1962 painting by Andy Warhol

Coca-Cola (4), also known as Large Coca-Cola, is a pop art painting by Andy Warhol. He completed the painting in 1962 as a part of a wider collection of Coca-Cola themed paintings, including Coca-Cola (3) and Green Coca-Cola Bottles, also completed in the early to mid-1960s.

The painting is of a large black and white Coke bottle, made of acrylic, pencil and Letraset on canvas. Coca-Cola (4) is almost a foot taller than the 6-foot Coca-Cola (3).

==Ownership==
Coca-Cola (4) was purchased nearly immediately after its creation by art patrons Mr. and Mrs. Melvin Hirsh of Beverly Hills. It was acquired from Irving Blum's Ferus Gallery, the site of Andy Warhol's first solo exhibition, the Campbell's Soup Can show in 1964.

It was given to Christie's in New York in 1983, and was then acquired by Sotheby's auction house.

The painting sold for $35.36 million in 2010, surpassing its original estimate of $25 million. Upon its purchase, Sotheby’s said Coca-Cola (4) “is a landmark in the artist’s creation of his pop art style." The buyer of the painting was hedge fund manager Stephen A. Cohen.

==Coca-Cola art origins==
Warhol's Coca-Cola art started in the 1950s with a drawing of a Coke bottle next to a pair of legs. His attention was turned to the pop art movement in the 60s, as well, with pop paintings based on comics and ads. Warhol tore out Coca-Cola ads from magazines to use them in collages.
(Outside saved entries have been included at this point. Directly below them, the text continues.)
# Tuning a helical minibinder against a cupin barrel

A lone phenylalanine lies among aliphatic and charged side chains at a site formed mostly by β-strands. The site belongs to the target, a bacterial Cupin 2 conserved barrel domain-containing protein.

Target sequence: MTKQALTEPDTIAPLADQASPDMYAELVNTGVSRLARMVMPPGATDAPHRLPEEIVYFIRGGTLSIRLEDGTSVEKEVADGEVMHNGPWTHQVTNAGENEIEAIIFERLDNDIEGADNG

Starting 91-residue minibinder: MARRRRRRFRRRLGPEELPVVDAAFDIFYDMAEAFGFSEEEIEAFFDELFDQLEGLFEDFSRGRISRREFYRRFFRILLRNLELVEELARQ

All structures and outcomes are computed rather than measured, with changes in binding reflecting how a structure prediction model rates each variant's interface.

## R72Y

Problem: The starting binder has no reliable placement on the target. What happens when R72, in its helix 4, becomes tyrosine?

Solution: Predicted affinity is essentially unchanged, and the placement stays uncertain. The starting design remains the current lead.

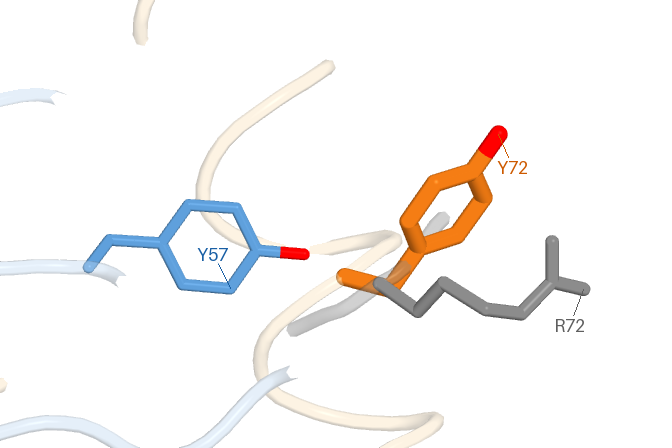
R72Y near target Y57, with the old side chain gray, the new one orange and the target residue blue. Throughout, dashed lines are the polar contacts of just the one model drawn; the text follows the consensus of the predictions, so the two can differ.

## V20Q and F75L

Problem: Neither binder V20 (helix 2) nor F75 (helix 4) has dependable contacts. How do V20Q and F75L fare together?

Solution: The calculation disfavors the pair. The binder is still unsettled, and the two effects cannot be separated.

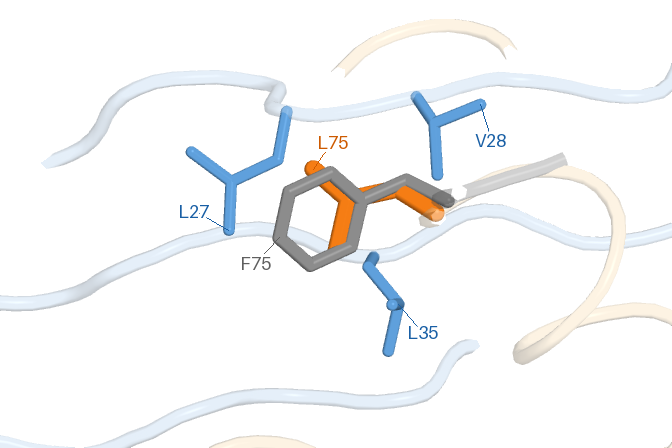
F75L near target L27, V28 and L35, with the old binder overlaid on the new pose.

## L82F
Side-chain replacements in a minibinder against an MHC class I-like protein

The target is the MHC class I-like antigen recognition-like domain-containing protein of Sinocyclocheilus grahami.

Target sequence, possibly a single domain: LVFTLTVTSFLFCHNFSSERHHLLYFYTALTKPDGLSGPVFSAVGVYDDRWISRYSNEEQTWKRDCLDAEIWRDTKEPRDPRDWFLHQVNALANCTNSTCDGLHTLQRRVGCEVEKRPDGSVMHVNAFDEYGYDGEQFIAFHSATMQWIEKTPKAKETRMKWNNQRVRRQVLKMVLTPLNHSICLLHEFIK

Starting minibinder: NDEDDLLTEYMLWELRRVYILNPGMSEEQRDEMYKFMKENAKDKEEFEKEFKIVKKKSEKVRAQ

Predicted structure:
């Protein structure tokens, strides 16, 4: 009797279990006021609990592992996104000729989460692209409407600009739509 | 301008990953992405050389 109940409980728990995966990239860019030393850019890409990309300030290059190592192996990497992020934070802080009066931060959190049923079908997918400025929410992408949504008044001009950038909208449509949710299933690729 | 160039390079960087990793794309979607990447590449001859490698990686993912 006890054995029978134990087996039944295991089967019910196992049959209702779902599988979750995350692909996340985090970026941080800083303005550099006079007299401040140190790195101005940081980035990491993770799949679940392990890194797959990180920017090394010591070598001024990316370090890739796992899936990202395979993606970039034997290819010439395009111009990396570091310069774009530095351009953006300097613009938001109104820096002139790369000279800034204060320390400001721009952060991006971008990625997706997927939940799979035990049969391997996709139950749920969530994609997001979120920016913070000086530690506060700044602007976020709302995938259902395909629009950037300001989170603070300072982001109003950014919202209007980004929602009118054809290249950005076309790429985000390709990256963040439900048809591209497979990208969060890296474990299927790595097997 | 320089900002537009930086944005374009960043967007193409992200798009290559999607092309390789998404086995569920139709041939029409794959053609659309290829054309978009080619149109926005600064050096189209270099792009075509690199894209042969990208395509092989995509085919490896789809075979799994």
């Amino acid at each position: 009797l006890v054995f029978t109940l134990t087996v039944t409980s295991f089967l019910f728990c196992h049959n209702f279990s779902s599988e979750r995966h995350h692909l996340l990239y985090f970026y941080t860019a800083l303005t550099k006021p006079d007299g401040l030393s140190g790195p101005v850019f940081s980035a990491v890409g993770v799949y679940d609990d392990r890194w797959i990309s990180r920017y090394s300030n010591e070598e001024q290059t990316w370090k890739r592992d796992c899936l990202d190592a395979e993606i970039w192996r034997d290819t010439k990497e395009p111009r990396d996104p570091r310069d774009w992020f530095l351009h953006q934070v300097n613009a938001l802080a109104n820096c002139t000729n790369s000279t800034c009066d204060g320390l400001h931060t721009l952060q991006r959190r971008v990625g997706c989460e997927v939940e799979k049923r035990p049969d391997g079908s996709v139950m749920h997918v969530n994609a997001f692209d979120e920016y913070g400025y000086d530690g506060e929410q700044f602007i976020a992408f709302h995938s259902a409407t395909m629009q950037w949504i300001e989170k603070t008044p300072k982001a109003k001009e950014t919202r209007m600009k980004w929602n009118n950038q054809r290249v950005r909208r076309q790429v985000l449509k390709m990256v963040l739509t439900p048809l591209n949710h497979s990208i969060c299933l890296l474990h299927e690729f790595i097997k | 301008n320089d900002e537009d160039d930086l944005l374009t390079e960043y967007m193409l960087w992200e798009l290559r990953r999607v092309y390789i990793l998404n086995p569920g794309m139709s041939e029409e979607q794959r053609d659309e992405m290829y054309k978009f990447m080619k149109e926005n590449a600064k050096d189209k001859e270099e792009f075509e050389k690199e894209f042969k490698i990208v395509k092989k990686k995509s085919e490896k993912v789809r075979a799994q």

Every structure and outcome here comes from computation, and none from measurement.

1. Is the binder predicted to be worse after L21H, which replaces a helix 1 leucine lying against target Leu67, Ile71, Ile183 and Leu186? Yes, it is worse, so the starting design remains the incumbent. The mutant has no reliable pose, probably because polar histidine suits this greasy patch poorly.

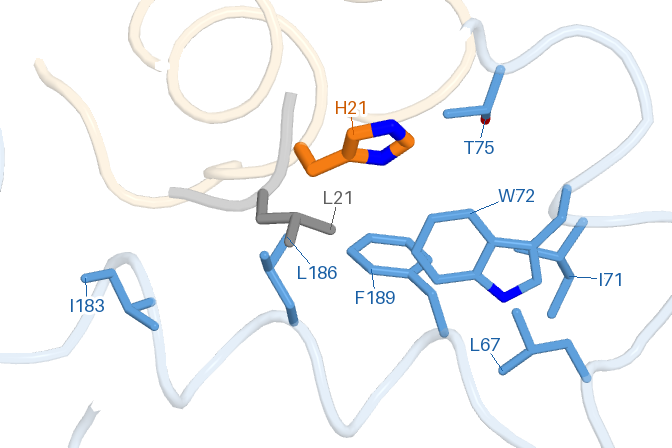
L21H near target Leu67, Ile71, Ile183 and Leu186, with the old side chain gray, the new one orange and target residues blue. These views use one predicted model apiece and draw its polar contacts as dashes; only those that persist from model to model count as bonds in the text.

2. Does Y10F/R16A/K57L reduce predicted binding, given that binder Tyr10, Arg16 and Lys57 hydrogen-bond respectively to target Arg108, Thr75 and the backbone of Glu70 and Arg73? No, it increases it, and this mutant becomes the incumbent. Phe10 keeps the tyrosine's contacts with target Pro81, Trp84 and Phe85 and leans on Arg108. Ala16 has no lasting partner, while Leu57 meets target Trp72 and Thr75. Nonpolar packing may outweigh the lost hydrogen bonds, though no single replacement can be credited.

Coca-Cola (2) was pivotal in Warhol's style transition from hand-painted pieces to silkscreens, with a composition first sketched in black and gray, then hand painted, as a blend of pop abstraction.

In Warhol's 1975 book, The Philosophy of Andy Warhol, he said, “You can be watching TV and see Coca-Cola, and you know that the President drinks Coke, Liz Taylor drinks Coke, and just think, you can drink Coke, too. A Coke is a Coke and no amount of money can get you a better Coke than the one the bum on the corner is drinking. All the Cokes are the same and all the Cokes are good. Liz Taylor knows it, the President knows it, the bum knows it, and you know it."

Coca-Cola (4) differs from the first two in the series, Coca-Cola (1) and Coca-Cola (2) because it has less of a free-hand style, thanks to the use of Letraset letters for the patent notice located on the front of the bottle.